A friend of mine suggested the following argument that is much simpler then that of mine (unfortunately it is not complete)  :
Consider sites in the interior of $\Delta_{N}$  lying on the bisection $\mathcal{B}$  of a line segment connecting $p$  and $q$  (see here). We label these points as $b_{1},b_{2},\ldots,b_{k}$.
 By definition of $p$ , all trajectories leading from $p$  to $\mathcal{O}$ , without touching $D$ , must touch one of b 's at one point. This is clearly not the case for trajectories that start from $q$ . Let $\mathbb{P}^{(FP)}(p\rightarrow b_{i})$  ($\mathbb{P}^{(FP)}(q\rightarrow b_{i})$ ) denotes the probability that a random walker that was initially in $p$  (respectively in $q$ ) will reach $b_{i}$  before reaching any other b 's or points laying on $D\cup \mathcal{O}$. Therefore one can write: 
$\mathbb{P}(p)=\sum_{i=1}^{i=k}\mathbb{P}^{(FP)}(p\rightarrow b_{i})\mathbb{P}(b_{i})$
$\mathbb{P}(q)>\sum_{i=1}^{i=k}\mathbb{P}^{(FP)}(q\rightarrow b_{i})\mathbb{P}(b_{i})$
Each $\mathbb{P}^{(FP)}(p\rightarrow b_{i})$  ($ \mathbb{P}^{(FP)}(q\rightarrow b_{i}) $) is a sum of probabilities corresponding to different trajectories $\gamma(p\rightarrow b_{i})$  ($\gamma(q\rightarrow b_{i})  $) that connect $p$  ($q$ ) with $b_{i}$  without touching other b 's and and $D$. Probability of a given $\gamma(p\rightarrow b_{i})$  is a product of probabilities that correspond to choices that a random walker makes on its trajectory. For every $\gamma(p\rightarrow b_{i})$  of this type we can find $\tilde{\gamma}(q\rightarrow b_{i})$  - trajectory connecting $q$  with $b_{i}$  being a mirror reflection of $\gamma(p\rightarrow b_{i})$  with respect to the bisection $\mathcal{B}$  (see  here). Yet, converse is not true - there are trajectories connecting $p$  and $b_{i}$  (without touching $D$, $\mathcal{O}$ or otther b's) that cannot be obtained in this way. As long as $\gamma(p\rightarrow b_{i})$ does not touch the "edge" of $\Delta_N$ (i.e. as long as all nodes on the path have degree 4) we have equality of probabilities that correspond to $\gamma(p\rightarrow b_{i})$ and $\gamma(q\rightarrow b_{i})$. Yet, this is not the case when $\gamma(p\rightarrow b_{i})$ touches the edge and for such points one encounters bigger transition probabilities (they are equal $\frac{1}{3}$) then for points laying on the mirror reflection of this trajectory (they are equal $\frac{1}{4}$).
Without this problem one clearly have the inequality desired by me. Unfortunately, so far,  I was unable to handle this problem properly..   
 A: Here's an argument based on coupling.
First, note that $\mathbb{P}$ does not change if we consider instead the random walk that is lazy along the edges of $\Delta$, moving in each direction with probability $1/4$, and staying in place with probability $1/4$.
Couple the random walks from $p$ and $q$ so that (initially) they move in the same direction at every step. Eventually one of the following happens:


*

*They reach a position where $X(p)=1$ and $X(q)=-1$. In this case obviously they have the same probability of reaching $0$ before $D$.

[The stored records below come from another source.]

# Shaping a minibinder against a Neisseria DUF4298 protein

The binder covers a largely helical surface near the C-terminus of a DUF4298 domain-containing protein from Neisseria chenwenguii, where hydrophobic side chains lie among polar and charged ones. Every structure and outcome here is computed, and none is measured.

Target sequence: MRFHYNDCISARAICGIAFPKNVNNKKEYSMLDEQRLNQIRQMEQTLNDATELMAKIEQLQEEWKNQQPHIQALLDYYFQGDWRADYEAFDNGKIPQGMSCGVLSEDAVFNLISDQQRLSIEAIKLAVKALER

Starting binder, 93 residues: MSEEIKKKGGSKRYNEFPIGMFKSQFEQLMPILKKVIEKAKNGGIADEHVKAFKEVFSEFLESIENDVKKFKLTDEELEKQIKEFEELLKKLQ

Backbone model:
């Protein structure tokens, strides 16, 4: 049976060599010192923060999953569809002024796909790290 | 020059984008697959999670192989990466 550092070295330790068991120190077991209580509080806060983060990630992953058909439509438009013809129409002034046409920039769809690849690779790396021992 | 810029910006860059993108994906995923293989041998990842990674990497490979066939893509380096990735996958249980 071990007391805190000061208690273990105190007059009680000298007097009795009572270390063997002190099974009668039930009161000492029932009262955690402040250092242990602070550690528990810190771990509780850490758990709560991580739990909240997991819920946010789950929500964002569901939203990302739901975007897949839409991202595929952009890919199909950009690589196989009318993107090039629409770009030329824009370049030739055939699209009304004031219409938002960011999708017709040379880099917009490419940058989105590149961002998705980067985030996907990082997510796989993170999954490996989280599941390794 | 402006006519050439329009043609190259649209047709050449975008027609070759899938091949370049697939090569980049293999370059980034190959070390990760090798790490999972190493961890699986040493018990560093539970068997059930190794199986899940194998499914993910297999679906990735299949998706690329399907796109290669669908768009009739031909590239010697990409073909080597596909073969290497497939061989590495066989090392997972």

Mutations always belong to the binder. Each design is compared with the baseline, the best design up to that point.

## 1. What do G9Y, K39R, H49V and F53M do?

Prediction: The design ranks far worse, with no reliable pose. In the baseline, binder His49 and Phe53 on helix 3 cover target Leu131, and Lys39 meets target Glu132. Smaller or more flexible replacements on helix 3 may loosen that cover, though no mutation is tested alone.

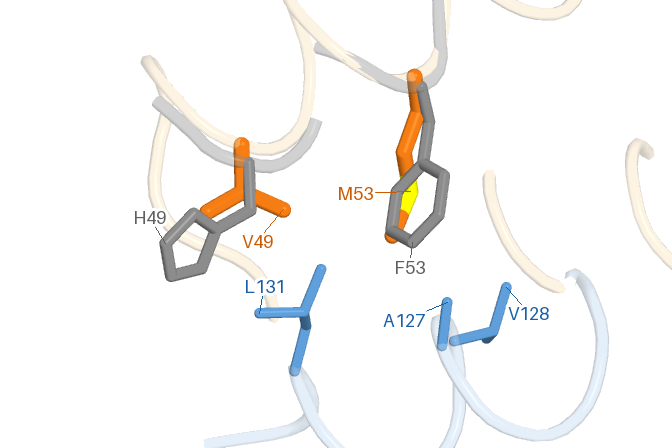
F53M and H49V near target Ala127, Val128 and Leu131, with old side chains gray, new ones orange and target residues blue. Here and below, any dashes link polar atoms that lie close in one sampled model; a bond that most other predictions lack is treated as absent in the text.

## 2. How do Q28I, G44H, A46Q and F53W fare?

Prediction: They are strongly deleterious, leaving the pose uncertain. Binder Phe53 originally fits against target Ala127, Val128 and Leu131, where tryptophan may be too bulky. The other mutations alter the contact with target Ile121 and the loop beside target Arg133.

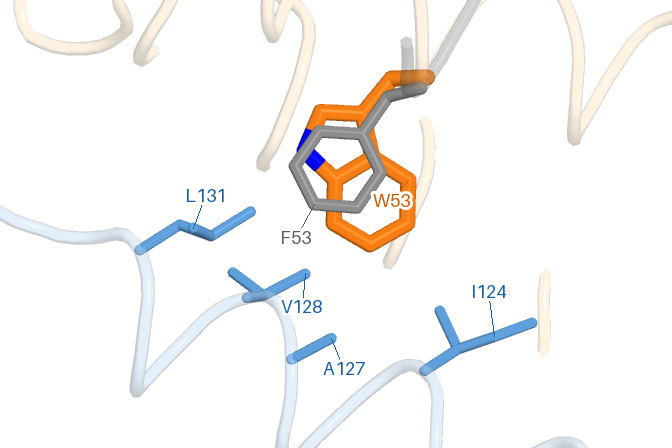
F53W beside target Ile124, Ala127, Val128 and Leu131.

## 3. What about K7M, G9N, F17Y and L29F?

*They reach $D$ (together).

*There is a time at which $p$ is on the boundary and $q$ moves towards the boundary. In this step $p$ is lazy, so after the step $p$ and $q$ are two adjacent points along the boundary with $q$ nearer to $0$ then $p$. Thus it suffices to show that $\mathbb{P}$ is decreasing along the boundary when moving away from $0$. This is done by continuing the coupling in exactly the same way, and now $p$ can only reach $0$ after $q$.
In short, the coupling is that $p,q$ move in the same direction until either
 one reaches $0$ or $D$ or until 
they become symmetric, in which case they preserve the symmetry henceforth, or one of them reaches $0$ or $D$. With this coupling, $q$ reaches $0$ no later than $p$, and $p$ reaches $D$ no later than $q$ does.